Background: To contextualize adverse event (AE) rates observed in product-exposed populations, expected background rates from similar, drug-naïve populations (i.e., same underlying disease) are critical. Deriving estimates of background incidence rates (IRs)—e.g., from published literature or ad-hoc database studies—can be resource-intensive and challenging to complete within regulatory timelines. For this reason, pre-developing a repository for background IRs of anticipated AEs in diseased populations within a given therapeutic area is expected to expedite AE rate contextualization for safety signal assessments.
Objectives: Establish a repository of background IRs of AEs in populations with various underlying diseases underpinned by shared disease processes.
Methods: The key steps to establishing the repository were as follows: (1) Select underlying diseases of interest. We examined the indications for marketed and pipeline products. We selected a subset of diseases, with preference for those representing indications for multiple products. (2) Select outcomes of interest. We compiled a list of AEs included as potential or identified risks in the summary of product characteristics, risk management plans, and investigator brochures. We selected a subset of AEs, with preference based on potential frequency and severity. (3) Derive incidence rates. We conducted comprehensive literature reviews for each disease-outcome pair. An epidemiologist extracted and summarized IRs. (4) Perform quality control checks. A second epidemiologist reviewed for data entry errors, evidence completeness, and extreme outliers before finalizing the repository entry.

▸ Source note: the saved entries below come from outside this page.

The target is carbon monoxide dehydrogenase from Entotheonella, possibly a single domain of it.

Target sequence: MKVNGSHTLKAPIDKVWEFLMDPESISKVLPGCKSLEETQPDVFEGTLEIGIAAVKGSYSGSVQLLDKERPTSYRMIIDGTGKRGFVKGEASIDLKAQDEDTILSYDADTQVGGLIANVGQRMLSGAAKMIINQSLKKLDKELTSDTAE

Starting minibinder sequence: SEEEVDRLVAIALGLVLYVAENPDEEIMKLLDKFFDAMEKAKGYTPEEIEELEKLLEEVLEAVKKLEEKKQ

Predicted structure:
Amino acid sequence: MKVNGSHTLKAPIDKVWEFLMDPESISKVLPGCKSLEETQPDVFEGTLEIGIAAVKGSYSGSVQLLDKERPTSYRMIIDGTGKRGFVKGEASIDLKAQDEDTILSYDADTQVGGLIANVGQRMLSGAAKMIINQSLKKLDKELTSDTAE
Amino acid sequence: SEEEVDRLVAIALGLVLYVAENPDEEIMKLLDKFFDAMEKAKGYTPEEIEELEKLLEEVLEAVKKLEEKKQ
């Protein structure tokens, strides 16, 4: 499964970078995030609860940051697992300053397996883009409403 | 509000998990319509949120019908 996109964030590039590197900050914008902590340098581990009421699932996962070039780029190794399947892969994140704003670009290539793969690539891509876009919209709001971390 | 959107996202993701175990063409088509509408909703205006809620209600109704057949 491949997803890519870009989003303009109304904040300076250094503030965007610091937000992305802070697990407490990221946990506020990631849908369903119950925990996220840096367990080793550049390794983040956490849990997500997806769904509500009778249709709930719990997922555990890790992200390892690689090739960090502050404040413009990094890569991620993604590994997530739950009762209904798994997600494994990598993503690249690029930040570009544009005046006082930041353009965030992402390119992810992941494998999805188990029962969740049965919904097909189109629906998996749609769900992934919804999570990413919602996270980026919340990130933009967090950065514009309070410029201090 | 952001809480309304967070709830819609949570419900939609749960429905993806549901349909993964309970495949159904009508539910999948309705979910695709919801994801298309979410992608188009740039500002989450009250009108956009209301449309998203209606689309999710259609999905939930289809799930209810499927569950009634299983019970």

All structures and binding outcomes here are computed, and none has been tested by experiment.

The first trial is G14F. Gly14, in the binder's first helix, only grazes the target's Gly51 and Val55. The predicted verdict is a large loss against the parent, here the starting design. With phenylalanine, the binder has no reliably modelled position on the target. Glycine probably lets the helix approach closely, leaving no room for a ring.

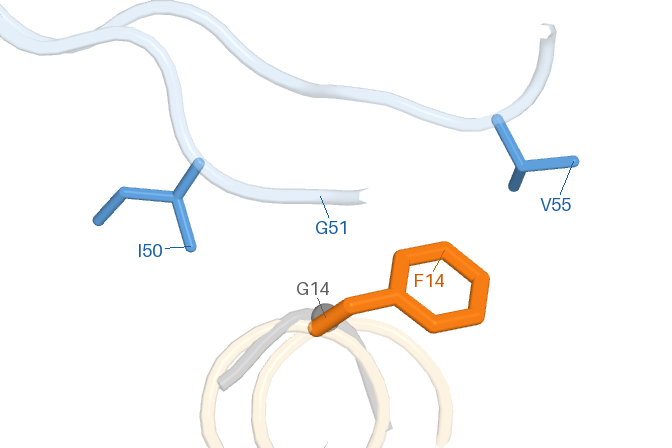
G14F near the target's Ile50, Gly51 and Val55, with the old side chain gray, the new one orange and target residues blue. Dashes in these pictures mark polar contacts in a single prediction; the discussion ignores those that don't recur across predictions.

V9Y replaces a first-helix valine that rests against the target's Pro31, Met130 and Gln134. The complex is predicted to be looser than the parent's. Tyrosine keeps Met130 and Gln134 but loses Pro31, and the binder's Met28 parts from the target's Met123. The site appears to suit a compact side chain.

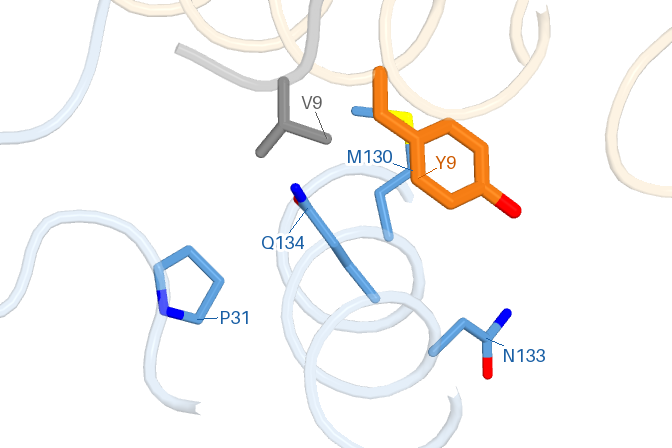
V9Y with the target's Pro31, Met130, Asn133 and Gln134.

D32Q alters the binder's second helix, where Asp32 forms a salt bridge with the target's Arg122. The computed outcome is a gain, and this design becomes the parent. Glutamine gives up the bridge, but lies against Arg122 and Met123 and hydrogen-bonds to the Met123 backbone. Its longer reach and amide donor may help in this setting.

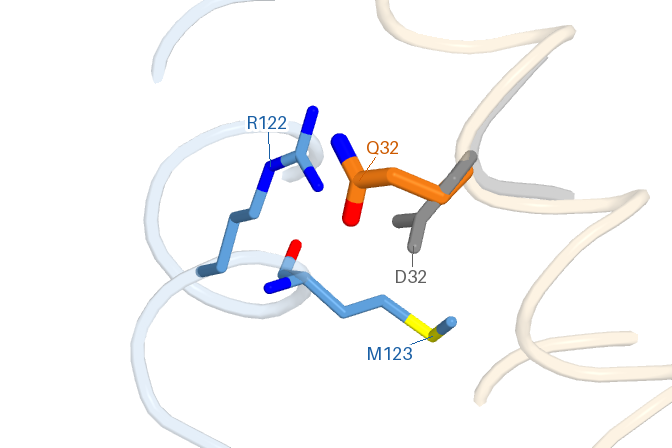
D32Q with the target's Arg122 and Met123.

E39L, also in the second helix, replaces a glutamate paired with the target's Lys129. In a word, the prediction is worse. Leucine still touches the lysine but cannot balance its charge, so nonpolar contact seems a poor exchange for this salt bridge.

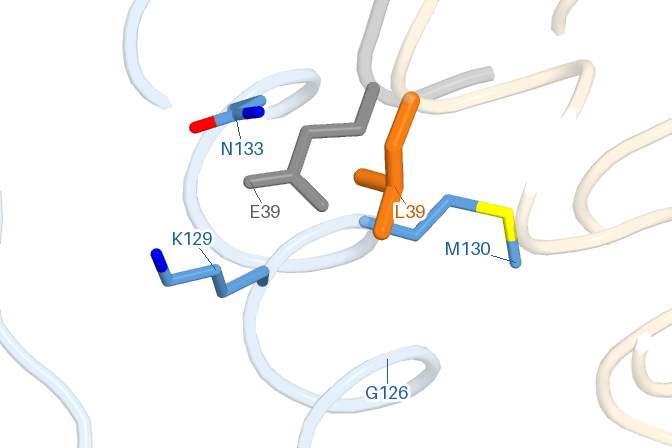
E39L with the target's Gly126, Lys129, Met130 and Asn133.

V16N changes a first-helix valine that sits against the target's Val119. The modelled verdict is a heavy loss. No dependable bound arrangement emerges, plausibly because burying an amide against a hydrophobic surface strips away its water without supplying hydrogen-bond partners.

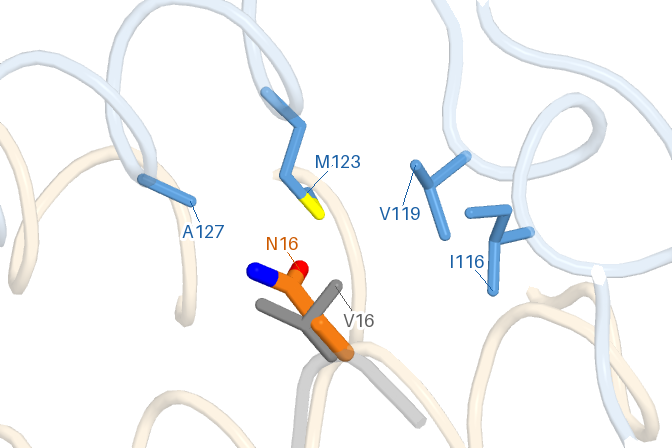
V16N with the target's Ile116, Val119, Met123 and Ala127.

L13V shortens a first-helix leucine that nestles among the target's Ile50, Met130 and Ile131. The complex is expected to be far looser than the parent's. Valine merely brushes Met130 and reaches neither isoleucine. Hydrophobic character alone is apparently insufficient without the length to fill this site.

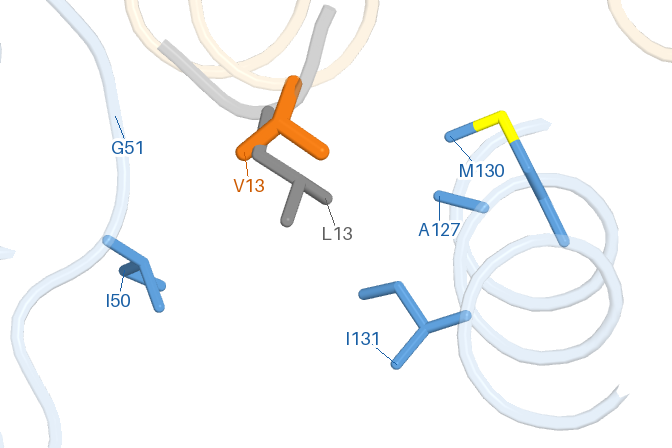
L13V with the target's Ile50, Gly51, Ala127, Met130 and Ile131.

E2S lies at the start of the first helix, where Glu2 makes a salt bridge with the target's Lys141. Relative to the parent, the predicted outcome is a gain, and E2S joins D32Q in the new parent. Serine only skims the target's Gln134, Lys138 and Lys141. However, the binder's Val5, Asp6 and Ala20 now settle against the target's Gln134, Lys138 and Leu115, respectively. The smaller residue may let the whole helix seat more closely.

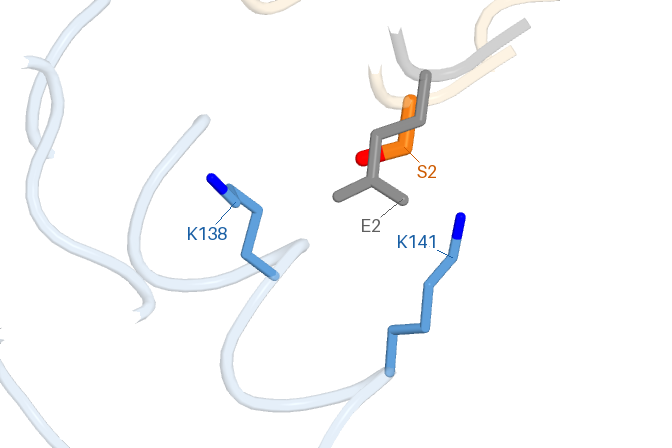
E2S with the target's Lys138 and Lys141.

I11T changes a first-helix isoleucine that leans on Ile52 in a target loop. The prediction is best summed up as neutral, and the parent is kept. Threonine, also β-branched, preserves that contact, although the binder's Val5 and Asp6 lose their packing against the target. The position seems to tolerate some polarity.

Results: We have piloted this framework in the immunology and inflammation therapeutic area. The general population and six inflammatory diseases of interest were selected: atopic dermatitis, asthma, chronic obstructive pulmonary disease, Crohn’s disease, ulcerative colitis, and hidradenitis suppurativa. Various AEs were selected, including but not limited to all-cause mortality, cardiovascular events, and infections. Comprehensive literature reviews and quality control checks were conducted for 63 disease-outcome pairs. Ranges of IRs were summarized overall and stratified to reflect variation across age groups, sex, and geographic regions as needed. Literature reviews will be updated every 6 months.
Conclusions: During a 6-month period, our team has established a repository for background IRs of multiple diseases that could occur as AEs in various underlying populations of interest. Our framework can be adapted for any therapeutic area to provide epidemiological evidence to support safety signal assessments.